BEGIN Supplied material

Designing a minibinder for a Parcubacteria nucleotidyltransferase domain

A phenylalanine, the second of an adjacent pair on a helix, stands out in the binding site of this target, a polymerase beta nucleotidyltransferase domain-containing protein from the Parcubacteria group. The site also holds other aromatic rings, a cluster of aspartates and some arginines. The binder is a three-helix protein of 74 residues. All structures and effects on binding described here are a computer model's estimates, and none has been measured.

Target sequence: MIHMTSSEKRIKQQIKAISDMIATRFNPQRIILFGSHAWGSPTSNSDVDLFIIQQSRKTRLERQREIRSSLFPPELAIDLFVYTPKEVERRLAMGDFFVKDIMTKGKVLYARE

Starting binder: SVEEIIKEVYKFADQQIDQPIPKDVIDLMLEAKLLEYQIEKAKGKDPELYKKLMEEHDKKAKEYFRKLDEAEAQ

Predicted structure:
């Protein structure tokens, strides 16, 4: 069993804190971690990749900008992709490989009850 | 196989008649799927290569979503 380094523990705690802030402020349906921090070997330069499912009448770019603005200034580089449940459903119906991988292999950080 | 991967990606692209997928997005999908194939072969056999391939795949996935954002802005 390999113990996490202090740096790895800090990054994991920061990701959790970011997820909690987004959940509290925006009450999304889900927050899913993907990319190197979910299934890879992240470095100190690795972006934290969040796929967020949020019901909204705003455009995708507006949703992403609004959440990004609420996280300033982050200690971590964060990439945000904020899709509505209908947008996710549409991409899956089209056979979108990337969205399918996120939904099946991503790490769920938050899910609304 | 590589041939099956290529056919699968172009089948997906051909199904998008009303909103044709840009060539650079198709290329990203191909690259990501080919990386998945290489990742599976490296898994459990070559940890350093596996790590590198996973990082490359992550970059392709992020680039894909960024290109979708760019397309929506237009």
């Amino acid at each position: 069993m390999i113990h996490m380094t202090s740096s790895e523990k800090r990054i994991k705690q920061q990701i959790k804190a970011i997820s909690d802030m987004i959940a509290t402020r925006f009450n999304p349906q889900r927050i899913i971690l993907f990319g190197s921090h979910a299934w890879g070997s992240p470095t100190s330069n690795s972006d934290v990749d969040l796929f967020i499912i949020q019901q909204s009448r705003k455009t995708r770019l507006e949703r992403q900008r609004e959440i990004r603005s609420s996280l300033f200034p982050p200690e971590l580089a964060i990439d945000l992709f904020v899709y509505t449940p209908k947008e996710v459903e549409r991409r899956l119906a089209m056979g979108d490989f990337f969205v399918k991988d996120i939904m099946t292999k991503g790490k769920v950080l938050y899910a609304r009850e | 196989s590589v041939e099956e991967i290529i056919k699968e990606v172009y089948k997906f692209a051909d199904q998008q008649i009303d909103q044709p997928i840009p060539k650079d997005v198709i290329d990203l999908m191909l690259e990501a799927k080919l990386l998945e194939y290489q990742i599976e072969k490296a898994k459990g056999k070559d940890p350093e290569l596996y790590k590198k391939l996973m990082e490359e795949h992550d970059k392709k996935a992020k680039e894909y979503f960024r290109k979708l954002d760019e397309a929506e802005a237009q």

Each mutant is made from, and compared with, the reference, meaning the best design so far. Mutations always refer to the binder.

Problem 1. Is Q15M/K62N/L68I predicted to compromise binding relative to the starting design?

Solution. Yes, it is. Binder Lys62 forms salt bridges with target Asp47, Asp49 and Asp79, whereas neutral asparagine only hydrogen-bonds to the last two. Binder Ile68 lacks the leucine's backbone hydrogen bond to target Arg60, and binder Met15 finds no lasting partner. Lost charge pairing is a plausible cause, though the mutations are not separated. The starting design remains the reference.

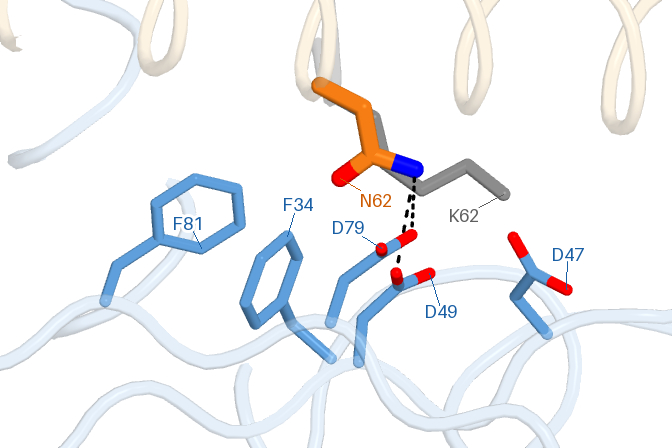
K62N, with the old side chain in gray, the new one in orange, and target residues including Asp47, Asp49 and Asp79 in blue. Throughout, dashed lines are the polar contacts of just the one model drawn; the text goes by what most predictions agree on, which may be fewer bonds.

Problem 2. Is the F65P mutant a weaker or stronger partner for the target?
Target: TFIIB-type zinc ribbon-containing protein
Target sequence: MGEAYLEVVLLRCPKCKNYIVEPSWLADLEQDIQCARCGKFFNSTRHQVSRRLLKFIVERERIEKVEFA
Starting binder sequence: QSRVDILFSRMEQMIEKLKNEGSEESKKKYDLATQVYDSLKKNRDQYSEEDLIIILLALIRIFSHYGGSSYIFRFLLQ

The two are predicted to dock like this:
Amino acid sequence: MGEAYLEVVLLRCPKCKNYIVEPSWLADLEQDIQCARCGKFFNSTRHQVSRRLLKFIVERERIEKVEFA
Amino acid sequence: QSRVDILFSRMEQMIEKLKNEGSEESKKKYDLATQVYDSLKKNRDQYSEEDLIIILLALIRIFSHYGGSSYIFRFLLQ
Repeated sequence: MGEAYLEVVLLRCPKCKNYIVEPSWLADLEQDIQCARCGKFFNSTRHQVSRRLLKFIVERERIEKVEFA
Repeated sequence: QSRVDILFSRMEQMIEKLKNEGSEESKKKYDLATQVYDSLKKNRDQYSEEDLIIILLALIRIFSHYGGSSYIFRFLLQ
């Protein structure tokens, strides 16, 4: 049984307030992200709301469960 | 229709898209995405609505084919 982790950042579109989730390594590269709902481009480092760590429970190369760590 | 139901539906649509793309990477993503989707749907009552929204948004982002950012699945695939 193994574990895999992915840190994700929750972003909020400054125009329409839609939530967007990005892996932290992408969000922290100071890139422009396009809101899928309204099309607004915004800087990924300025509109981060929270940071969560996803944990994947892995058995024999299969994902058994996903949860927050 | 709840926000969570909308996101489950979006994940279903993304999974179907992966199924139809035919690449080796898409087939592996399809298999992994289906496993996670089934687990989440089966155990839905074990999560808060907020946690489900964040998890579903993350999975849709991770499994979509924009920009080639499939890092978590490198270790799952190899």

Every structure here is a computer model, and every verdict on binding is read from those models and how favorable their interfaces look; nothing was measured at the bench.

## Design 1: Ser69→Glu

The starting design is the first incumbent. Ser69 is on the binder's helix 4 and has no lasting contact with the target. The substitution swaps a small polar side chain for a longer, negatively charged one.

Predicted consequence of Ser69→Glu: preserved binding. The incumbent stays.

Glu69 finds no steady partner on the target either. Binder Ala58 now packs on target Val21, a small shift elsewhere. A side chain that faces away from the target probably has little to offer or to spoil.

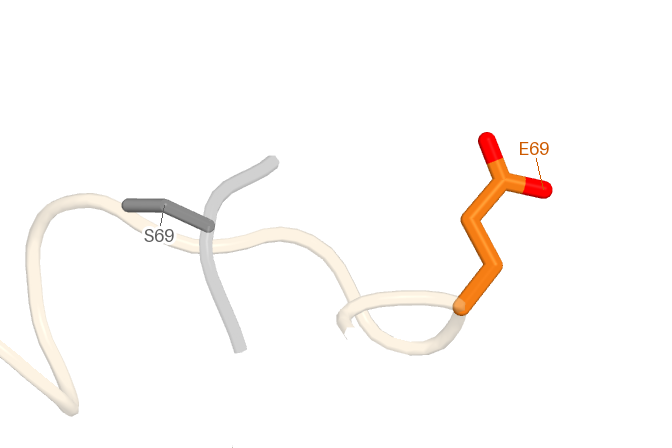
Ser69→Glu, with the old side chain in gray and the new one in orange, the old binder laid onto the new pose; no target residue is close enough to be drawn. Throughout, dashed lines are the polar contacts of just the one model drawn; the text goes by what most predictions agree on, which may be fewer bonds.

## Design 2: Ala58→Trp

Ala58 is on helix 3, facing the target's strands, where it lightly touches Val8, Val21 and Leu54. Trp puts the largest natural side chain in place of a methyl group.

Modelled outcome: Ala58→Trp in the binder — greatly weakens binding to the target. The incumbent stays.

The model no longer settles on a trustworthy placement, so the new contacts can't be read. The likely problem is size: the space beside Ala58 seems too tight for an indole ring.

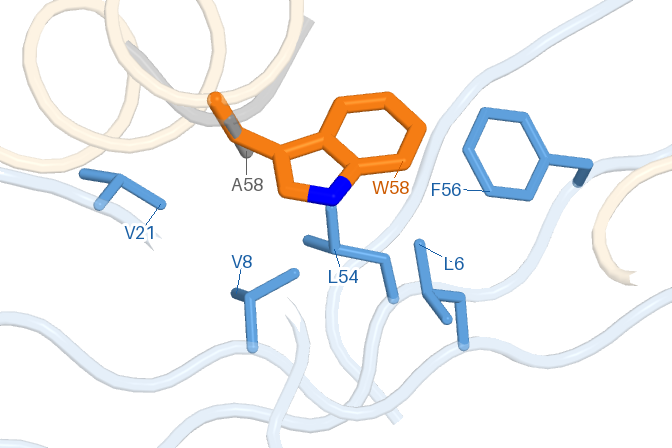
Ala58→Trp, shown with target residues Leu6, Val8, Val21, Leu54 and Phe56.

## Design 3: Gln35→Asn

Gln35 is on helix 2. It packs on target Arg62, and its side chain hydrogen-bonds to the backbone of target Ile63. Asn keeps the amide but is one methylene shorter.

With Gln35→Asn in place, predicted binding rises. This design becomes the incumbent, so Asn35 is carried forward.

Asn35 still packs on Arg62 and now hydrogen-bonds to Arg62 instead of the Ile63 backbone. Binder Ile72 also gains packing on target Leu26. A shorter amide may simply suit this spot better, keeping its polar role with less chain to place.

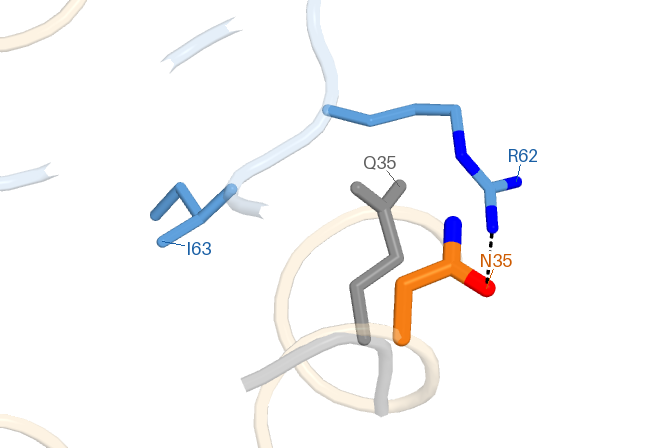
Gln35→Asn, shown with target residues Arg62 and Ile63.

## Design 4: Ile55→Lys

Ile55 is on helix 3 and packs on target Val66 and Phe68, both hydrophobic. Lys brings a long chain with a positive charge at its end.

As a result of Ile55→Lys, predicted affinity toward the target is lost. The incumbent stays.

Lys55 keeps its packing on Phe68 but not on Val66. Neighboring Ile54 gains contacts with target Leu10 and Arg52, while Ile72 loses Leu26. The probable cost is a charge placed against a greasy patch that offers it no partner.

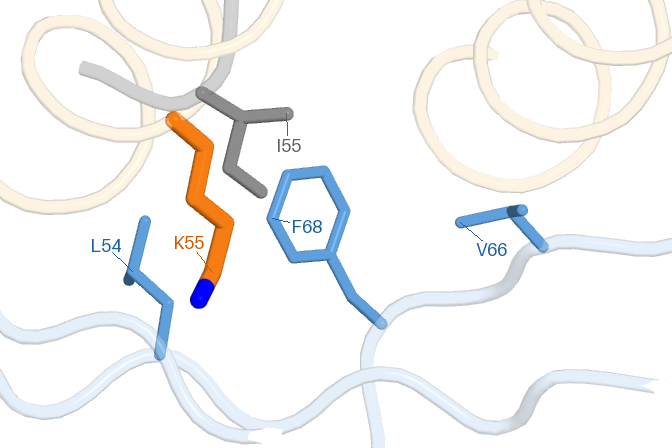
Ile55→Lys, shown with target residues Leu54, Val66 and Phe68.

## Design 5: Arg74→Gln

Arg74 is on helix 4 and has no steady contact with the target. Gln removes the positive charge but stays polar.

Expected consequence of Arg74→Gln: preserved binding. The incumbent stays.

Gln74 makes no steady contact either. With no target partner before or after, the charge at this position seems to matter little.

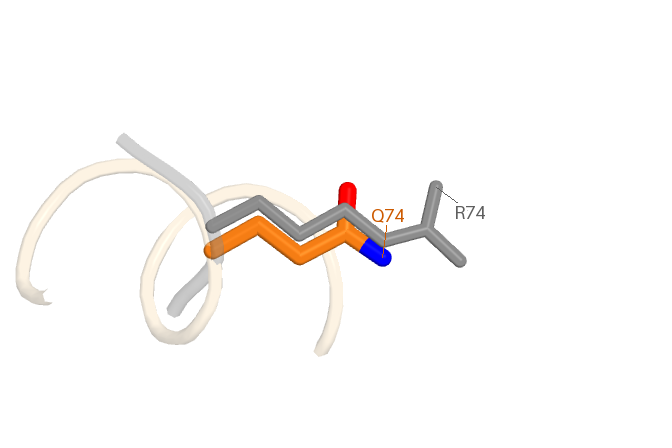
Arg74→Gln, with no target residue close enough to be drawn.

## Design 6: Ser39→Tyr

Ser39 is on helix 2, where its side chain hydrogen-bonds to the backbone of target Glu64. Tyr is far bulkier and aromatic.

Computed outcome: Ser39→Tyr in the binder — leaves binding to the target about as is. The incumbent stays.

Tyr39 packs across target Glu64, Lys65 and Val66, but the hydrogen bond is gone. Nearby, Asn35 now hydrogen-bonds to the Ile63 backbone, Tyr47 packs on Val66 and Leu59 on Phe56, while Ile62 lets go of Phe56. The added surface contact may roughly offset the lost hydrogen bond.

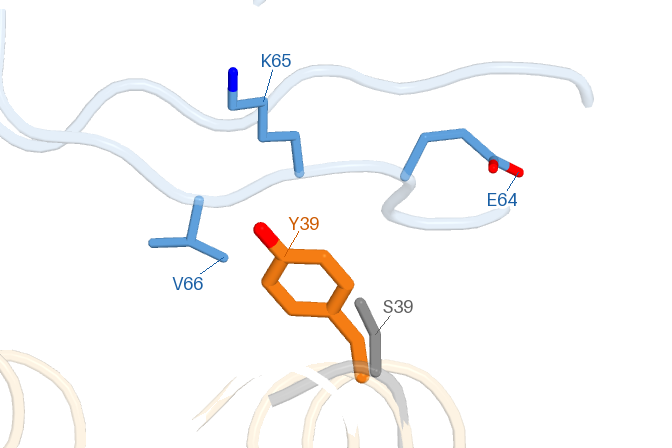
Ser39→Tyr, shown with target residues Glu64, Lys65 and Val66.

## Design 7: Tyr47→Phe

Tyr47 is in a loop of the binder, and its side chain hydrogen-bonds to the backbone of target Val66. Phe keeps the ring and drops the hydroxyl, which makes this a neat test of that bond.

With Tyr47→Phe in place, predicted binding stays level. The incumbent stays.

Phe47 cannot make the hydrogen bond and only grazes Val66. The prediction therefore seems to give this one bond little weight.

END Supplied material

Task instructions:
Within the material above, only the stretch from the line holding "Ala58→Trp, shown with" through the line holding "Tyr39 packs across" is to be restated exactly. Pictures are dropped.

Exercise answer:
Ala58→Trp, shown with target residues Leu6, Val8, Val21, Leu54 and Phe56.

## Design 3: Gln35→Asn

Gln35 is on helix 2. It packs on target Arg62, and its side chain hydrogen-bonds to the backbone of target Ile63. Asn keeps the amide but is one methylene shorter.

With Gln35→Asn in place, predicted binding rises. This design becomes the incumbent, so Asn35 is carried forward.

Asn35 still packs on Arg62 and now hydrogen-bonds to Arg62 instead of the Ile63 backbone. Binder Ile72 also gains packing on target Leu26. A shorter amide may simply suit this spot better, keeping its polar role with less chain to place.

Gln35→Asn, shown with target residues Arg62 and Ile63.

## Design 4: Ile55→Lys

Ile55 is on helix 3 and packs on target Val66 and Phe68, both hydrophobic. Lys brings a long chain with a positive charge at its end.

As a result of Ile55→Lys, predicted affinity toward the target is lost. The incumbent stays.

Lys55 keeps its packing on Phe68 but not on Val66. Neighboring Ile54 gains contacts with target Leu10 and Arg52, while Ile72 loses Leu26. The probable cost is a charge placed against a greasy patch that offers it no partner.

Ile55→Lys, shown with target residues Leu54, Val66 and Phe68.

## Design 5: Arg74→Gln

Arg74 is on helix 4 and has no steady contact with the target. Gln removes the positive charge but stays polar.

Expected consequence of Arg74→Gln: preserved binding. The incumbent stays.

Gln74 makes no steady contact either. With no target partner before or after, the charge at this position seems to matter little.

Arg74→Gln, with no target residue close enough to be drawn.

## Design 6: Ser39→Tyr

Ser39 is on helix 2, where its side chain hydrogen-bonds to the backbone of target Glu64. Tyr is far bulkier and aromatic.

Computed outcome: Ser39→Tyr in the binder — leaves binding to the target about as is. The incumbent stays.

Tyr39 packs across target Glu64, Lys65 and Val66, but the hydrogen bond is gone. Nearby, Asn35 now hydrogen-bonds to the Ile63 backbone, Tyr47 packs on Val66 and Leu59 on Phe56, while Ile62 lets go of Phe56. The added surface contact may roughly offset the lost hydrogen bond.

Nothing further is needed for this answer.